**What this task involves:**
Which lines below contain the word "helix"? Copy each one.
=== Begin Enclosure ===
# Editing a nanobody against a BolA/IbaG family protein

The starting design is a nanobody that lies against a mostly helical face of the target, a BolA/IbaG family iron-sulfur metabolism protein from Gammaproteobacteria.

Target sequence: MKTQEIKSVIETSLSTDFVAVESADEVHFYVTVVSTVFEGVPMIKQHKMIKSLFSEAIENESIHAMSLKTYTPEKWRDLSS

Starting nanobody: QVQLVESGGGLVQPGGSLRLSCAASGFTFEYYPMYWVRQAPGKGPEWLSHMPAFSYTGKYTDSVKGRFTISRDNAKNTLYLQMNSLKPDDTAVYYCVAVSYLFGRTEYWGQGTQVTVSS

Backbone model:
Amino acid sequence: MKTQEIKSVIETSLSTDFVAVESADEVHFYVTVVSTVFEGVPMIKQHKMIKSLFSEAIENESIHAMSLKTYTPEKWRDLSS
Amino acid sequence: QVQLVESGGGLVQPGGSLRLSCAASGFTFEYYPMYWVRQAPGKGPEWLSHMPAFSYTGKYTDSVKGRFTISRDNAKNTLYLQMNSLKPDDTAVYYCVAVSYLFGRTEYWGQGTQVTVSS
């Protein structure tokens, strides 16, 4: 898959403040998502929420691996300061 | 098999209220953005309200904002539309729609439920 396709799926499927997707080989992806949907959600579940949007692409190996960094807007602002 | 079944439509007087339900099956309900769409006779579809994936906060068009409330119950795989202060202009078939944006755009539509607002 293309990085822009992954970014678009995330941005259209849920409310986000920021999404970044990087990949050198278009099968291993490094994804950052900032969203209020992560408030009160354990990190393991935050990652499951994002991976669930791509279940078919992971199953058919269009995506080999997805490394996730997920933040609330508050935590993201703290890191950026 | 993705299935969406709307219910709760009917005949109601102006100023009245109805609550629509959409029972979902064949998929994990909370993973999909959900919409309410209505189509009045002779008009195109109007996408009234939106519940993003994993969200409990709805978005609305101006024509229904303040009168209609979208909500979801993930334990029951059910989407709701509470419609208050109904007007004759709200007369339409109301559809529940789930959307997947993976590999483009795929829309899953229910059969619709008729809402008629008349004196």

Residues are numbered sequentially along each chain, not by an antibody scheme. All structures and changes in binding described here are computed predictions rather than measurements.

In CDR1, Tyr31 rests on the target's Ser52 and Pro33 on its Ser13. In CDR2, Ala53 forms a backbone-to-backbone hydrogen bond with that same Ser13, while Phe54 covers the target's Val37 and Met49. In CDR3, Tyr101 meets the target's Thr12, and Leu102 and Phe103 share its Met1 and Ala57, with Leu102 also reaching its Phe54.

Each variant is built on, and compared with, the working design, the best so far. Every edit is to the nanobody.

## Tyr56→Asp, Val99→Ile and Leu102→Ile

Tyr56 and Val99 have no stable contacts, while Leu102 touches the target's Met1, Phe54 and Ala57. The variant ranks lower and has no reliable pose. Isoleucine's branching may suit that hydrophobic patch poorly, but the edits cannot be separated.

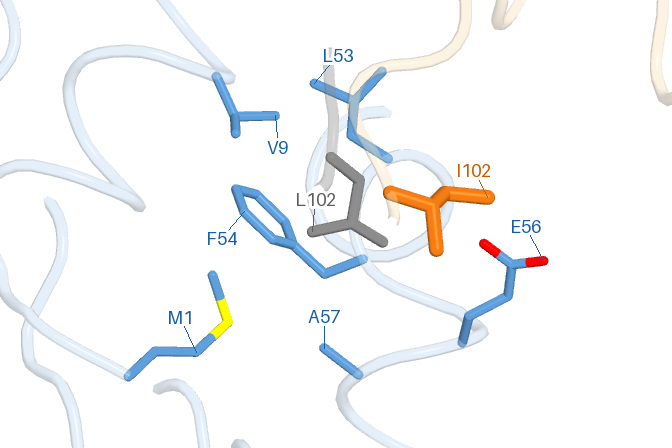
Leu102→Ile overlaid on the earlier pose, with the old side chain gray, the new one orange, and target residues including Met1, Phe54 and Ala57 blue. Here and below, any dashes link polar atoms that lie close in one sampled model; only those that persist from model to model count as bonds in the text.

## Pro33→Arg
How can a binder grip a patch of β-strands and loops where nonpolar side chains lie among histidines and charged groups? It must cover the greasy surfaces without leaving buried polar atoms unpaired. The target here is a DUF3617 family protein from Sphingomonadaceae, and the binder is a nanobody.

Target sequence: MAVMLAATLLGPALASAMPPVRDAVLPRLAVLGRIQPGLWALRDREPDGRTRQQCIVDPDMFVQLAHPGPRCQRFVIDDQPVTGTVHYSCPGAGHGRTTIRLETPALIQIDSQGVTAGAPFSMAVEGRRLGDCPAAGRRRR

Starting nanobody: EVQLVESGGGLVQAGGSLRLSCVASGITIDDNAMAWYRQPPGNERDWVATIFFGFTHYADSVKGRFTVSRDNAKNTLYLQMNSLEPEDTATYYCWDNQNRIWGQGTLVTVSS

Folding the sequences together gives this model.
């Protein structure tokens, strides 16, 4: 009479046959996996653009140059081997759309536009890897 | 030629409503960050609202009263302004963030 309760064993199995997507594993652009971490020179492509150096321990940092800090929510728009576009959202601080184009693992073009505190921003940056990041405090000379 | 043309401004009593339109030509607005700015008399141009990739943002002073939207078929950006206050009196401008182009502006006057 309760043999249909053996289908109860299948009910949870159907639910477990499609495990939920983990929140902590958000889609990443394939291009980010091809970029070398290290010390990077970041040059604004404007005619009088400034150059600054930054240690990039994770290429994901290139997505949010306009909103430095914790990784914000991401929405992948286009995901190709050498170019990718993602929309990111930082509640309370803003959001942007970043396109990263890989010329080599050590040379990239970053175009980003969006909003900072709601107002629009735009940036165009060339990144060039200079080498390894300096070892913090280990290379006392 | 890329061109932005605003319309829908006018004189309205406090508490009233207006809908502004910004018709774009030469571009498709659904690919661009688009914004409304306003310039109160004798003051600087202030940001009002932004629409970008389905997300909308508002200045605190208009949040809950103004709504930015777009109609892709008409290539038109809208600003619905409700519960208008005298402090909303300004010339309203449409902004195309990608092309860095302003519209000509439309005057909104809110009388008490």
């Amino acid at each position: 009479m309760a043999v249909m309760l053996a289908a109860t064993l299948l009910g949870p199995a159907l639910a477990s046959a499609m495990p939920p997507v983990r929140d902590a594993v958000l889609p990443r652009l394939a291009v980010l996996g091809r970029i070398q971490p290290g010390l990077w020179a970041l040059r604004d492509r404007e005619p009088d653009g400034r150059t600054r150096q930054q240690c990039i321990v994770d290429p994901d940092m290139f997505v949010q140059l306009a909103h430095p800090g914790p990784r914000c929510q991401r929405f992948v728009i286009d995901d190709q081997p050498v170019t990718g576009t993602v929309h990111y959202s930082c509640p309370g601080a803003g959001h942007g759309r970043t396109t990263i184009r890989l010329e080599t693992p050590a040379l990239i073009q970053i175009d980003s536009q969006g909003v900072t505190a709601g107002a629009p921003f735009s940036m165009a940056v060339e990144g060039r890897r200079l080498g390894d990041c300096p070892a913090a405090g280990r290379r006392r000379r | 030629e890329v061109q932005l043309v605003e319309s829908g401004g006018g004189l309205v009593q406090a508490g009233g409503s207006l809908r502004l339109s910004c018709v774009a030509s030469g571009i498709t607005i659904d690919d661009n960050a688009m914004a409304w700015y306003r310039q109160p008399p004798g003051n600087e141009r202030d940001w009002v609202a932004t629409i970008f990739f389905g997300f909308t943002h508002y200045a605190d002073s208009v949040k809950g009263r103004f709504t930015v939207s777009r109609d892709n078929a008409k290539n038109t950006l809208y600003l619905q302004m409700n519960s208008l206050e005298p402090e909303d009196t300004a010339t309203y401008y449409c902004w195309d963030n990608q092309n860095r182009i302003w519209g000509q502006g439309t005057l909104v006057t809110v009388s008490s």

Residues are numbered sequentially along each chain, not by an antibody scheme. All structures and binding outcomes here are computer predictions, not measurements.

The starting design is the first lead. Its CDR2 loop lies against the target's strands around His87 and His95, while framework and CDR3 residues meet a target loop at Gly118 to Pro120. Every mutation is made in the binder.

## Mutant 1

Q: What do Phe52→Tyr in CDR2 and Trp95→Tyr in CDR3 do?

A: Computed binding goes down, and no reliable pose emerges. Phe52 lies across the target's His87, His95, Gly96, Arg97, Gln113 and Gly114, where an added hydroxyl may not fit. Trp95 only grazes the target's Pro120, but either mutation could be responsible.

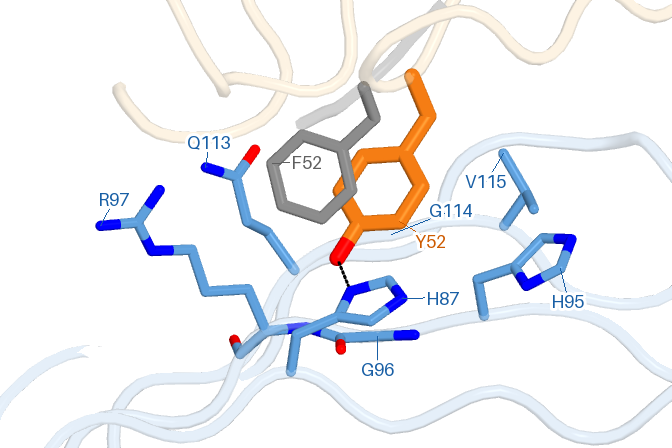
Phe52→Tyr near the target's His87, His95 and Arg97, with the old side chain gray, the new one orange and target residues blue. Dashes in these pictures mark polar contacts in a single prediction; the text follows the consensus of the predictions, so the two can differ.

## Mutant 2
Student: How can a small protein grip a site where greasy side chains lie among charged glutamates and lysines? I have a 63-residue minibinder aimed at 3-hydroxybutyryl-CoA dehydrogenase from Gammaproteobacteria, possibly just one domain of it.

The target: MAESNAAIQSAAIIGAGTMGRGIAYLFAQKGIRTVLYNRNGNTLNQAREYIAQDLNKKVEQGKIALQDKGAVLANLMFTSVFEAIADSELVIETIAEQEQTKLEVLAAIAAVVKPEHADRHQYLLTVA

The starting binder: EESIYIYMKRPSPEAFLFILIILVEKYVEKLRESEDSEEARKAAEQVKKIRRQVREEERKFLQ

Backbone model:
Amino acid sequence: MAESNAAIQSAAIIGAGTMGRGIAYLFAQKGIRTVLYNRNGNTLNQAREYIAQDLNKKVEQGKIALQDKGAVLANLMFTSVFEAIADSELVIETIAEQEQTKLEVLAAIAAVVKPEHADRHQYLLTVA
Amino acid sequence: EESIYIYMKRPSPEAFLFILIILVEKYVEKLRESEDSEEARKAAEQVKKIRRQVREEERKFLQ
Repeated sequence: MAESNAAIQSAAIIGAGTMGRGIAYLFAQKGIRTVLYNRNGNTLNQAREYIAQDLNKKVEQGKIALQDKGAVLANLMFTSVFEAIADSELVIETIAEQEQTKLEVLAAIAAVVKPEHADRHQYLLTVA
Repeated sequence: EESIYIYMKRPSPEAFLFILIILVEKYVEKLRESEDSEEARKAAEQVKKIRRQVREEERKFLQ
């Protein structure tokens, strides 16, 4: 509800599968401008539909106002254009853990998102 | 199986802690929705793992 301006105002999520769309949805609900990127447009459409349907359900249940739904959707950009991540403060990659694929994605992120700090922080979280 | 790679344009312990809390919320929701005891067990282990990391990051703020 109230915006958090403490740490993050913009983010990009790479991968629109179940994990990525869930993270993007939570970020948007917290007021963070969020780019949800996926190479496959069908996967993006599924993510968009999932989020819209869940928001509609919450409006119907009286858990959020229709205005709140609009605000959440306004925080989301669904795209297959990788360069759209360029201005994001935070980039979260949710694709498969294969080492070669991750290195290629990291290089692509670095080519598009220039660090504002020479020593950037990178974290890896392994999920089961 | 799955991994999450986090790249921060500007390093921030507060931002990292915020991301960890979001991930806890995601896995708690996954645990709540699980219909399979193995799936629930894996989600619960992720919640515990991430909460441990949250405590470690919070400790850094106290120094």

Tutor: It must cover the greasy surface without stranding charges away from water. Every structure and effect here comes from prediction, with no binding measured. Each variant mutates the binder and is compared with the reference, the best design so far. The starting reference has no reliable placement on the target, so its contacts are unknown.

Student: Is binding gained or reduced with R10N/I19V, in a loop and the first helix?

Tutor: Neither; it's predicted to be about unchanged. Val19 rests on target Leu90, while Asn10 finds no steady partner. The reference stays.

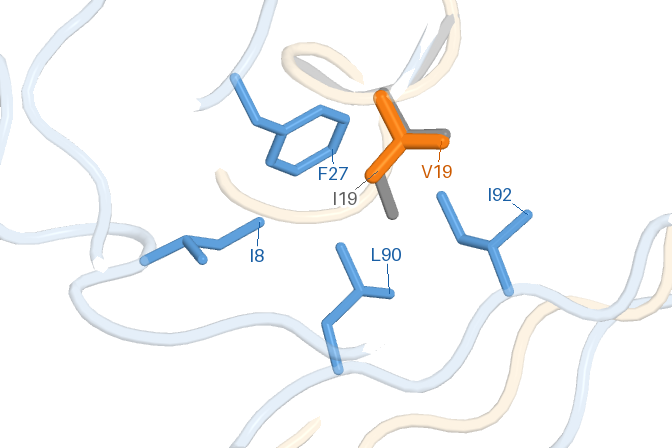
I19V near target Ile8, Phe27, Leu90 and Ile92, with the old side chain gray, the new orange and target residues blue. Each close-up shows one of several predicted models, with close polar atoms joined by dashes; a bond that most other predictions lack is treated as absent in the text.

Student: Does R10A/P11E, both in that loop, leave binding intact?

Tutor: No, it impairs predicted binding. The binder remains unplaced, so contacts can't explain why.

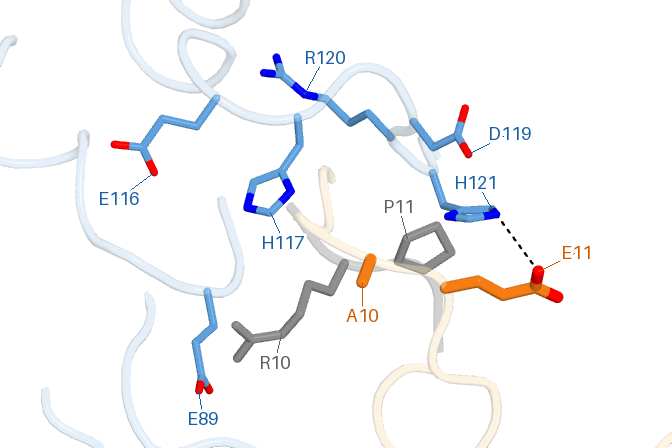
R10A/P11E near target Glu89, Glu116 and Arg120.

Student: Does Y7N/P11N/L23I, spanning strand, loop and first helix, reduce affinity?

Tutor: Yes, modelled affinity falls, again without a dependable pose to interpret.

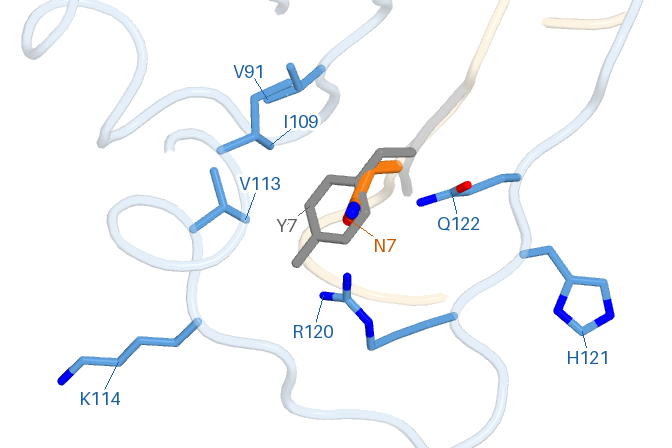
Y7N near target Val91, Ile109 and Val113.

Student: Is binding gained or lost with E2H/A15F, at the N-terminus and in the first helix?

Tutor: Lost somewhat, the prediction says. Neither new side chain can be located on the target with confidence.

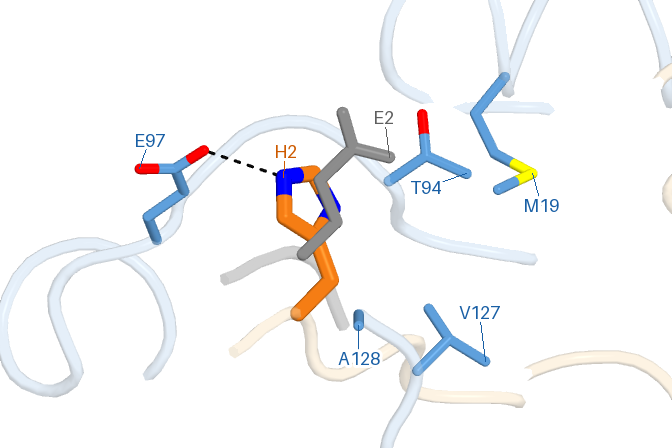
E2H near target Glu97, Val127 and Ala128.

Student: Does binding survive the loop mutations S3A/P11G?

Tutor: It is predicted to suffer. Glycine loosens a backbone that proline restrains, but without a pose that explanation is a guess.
=== End Enclosure ===
**Written response:**
Student: Is binding gained or reduced with R10N/I19V, in a loop and the first helix?
Student: Does Y7N/P11N/L23I, spanning strand, loop and first helix, reduce affinity?
Student: Is binding gained or lost with E2H/A15F, at the N-terminus and in the first helix?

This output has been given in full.